Abstract
Background:
Graft failure after anterior cruciate ligament (ACL) reconstruction (ACLR) may be influenced by both extrinsic exposure and intrinsic patient susceptibility. A contralateral ACL rupture could reflect an inherent predisposition to ligament injury.
Purpose:
To determine whether a history of bilateral native ACL ruptures increases the risk of graft failure after primary ACLR.
Study Design:
Cohort study; Level of evidence, 2.
Methods:
A total of 7718 consecutive patients who underwent primary ACLR by a single surgeon (2003-2022) were included.
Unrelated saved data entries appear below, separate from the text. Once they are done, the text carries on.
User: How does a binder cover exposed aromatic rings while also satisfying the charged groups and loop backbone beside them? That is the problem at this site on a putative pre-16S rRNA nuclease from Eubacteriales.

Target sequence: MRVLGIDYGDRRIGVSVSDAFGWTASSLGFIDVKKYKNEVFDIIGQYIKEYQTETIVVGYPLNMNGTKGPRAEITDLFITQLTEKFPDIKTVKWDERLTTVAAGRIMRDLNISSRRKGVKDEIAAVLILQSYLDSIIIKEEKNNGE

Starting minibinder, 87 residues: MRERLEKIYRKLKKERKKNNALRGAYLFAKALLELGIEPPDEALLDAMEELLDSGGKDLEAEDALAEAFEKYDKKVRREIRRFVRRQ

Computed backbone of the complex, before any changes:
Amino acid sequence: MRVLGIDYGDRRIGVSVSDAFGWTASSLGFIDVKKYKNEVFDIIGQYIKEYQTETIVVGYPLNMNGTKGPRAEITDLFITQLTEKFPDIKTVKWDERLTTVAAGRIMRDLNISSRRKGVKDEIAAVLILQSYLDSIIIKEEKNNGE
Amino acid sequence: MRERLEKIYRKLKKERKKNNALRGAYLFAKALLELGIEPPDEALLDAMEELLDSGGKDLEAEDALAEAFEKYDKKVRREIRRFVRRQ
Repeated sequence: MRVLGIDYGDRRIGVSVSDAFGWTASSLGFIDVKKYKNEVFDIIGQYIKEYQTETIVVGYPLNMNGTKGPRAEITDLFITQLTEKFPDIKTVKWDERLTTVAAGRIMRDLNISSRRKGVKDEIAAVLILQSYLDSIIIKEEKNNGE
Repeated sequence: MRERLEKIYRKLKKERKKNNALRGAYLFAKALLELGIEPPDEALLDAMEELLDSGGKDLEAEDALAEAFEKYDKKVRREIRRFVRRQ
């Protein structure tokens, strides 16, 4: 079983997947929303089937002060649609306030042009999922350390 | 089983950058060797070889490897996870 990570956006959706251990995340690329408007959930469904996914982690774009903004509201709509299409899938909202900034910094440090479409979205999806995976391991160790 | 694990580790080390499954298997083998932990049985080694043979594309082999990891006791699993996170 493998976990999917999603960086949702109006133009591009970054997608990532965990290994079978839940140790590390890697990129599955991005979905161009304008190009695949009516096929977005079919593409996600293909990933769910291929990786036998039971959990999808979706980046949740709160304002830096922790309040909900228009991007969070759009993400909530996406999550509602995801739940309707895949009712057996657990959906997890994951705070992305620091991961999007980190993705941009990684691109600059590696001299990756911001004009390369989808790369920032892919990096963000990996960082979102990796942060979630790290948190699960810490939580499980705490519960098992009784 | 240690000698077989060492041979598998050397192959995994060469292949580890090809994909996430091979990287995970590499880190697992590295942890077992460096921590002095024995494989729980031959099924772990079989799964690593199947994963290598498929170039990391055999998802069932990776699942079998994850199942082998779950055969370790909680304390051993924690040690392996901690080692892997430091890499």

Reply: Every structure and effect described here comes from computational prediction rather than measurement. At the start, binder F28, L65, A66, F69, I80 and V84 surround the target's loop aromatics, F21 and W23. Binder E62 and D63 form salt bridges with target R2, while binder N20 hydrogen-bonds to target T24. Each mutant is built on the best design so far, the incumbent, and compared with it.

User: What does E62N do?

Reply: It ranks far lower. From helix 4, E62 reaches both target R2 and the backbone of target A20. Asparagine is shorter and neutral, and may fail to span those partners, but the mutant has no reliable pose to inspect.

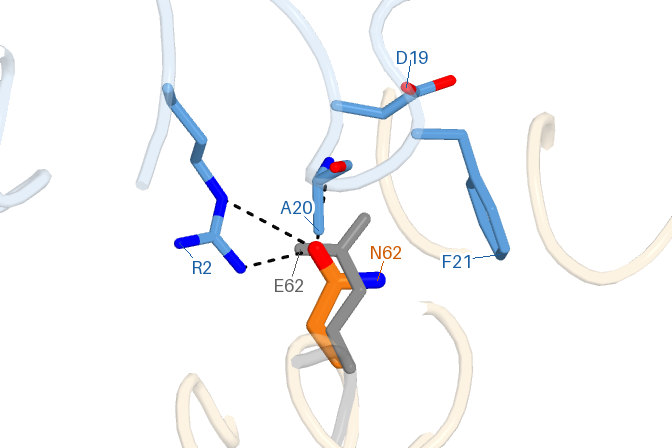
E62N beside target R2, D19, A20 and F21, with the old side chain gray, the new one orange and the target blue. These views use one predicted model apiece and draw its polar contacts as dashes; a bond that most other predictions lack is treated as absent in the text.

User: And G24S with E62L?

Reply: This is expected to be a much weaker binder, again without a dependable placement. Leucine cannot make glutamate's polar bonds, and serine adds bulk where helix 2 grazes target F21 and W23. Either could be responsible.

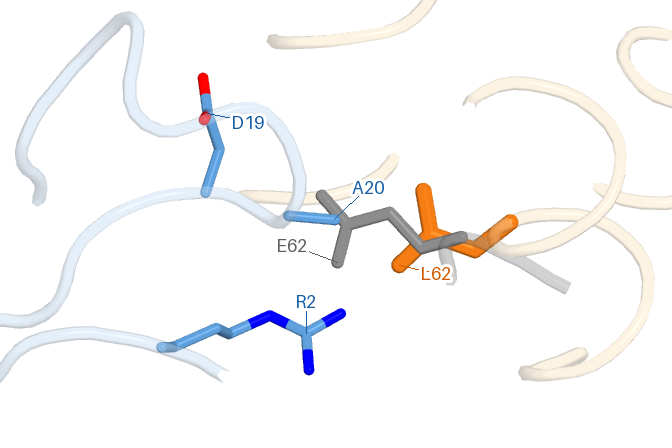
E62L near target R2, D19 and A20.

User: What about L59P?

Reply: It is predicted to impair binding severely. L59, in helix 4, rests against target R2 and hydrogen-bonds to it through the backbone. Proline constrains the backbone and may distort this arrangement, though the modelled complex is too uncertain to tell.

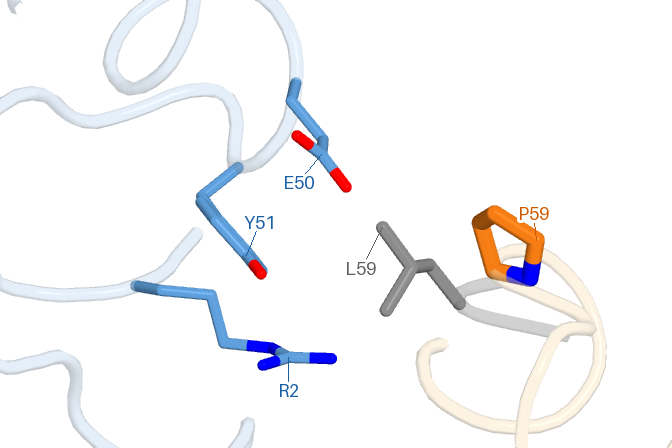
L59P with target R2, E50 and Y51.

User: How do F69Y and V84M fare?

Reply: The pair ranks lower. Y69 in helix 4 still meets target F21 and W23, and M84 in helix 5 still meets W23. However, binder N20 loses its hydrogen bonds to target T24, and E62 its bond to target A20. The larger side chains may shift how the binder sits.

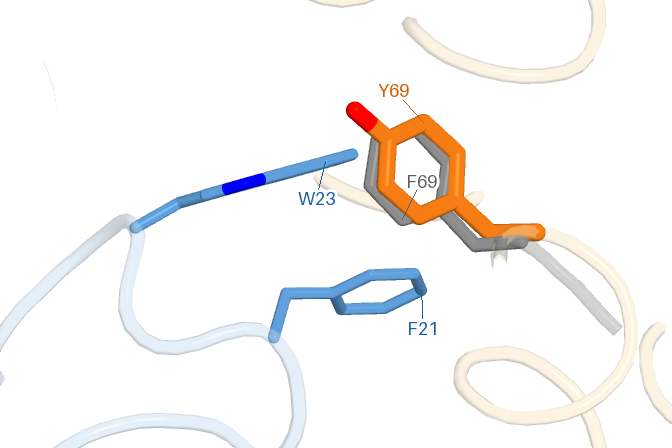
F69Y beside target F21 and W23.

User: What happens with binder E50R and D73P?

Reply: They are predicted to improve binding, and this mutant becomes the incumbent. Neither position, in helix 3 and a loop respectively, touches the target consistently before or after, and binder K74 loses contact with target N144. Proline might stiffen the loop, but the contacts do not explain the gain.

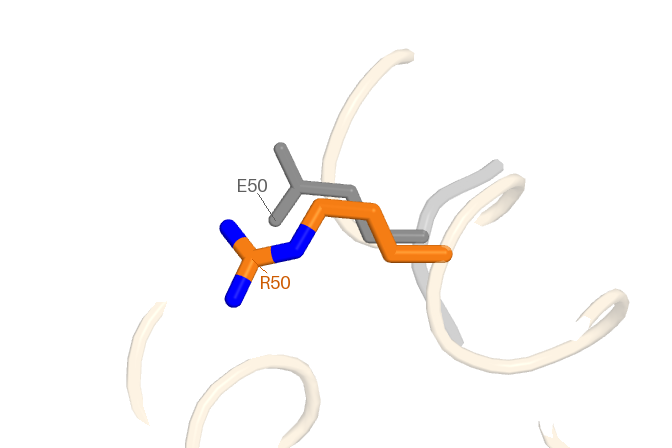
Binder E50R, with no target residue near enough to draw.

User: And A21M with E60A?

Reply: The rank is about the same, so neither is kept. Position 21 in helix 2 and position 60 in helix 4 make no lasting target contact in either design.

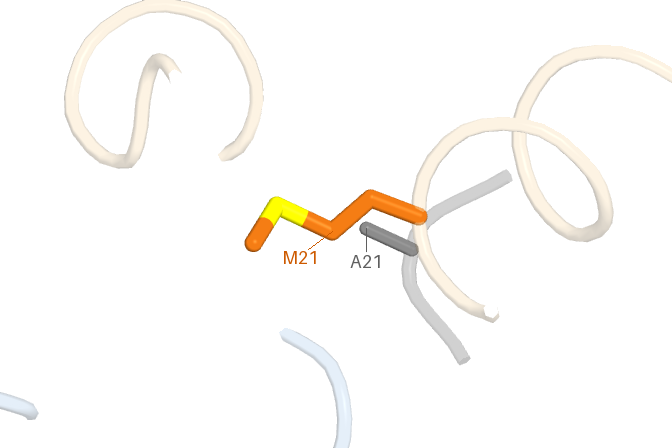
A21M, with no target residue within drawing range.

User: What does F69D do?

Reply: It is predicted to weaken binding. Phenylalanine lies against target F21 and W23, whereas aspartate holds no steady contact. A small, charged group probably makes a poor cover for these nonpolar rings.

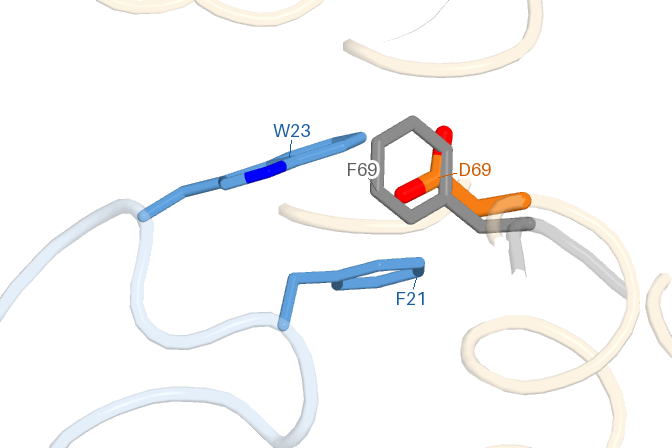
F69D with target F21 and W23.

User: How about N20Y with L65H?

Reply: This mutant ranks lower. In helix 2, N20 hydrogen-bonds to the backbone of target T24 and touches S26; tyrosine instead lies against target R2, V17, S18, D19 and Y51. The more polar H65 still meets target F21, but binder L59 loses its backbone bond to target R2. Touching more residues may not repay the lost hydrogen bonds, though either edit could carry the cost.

Graft failure, defined as a clinically and magnetic resonance imaging–confirmed rupture, was compared between patients with bilateral versus unilateral native ACL ruptures. Multivariable logistic regression identified independent predictors, including age, sex, Tegner score, sport type, and a history of bilateral rupture.
Results:
The cohort included 6327 patients with isolated native ACL rupture and 1391 patients with bilateral native ACL rupture. The overall graft failure rate was 6% (461-7718), with a mean follow-up of 135.9 months. Patients with bilateral ACL ruptures had a higher failure rate (9.3%) than those with unilateral injuries (5.2%) (P < .0001). Independent predictors included younger age (odds ratio [OR], 0.92 [95% CI, 0.90-0.93]; P < .0001), male sex (OR, 1.46 [95% CI, 1.10-1.96]; P = .0089), higher Tegner score (OR, 1.09 [95% CI, 1-1.19]; P = .043), and bilateral rupture (OR, 1.34 [95% CI, 1.03-1.73]; P = .028).
Conclusion:
Bilateral native ACL rupture independently increases the risk of graft failure after ACLR. This finding supports its use as a marker of intrinsic vulnerability that may warrant targeted preventive or surgical strategies.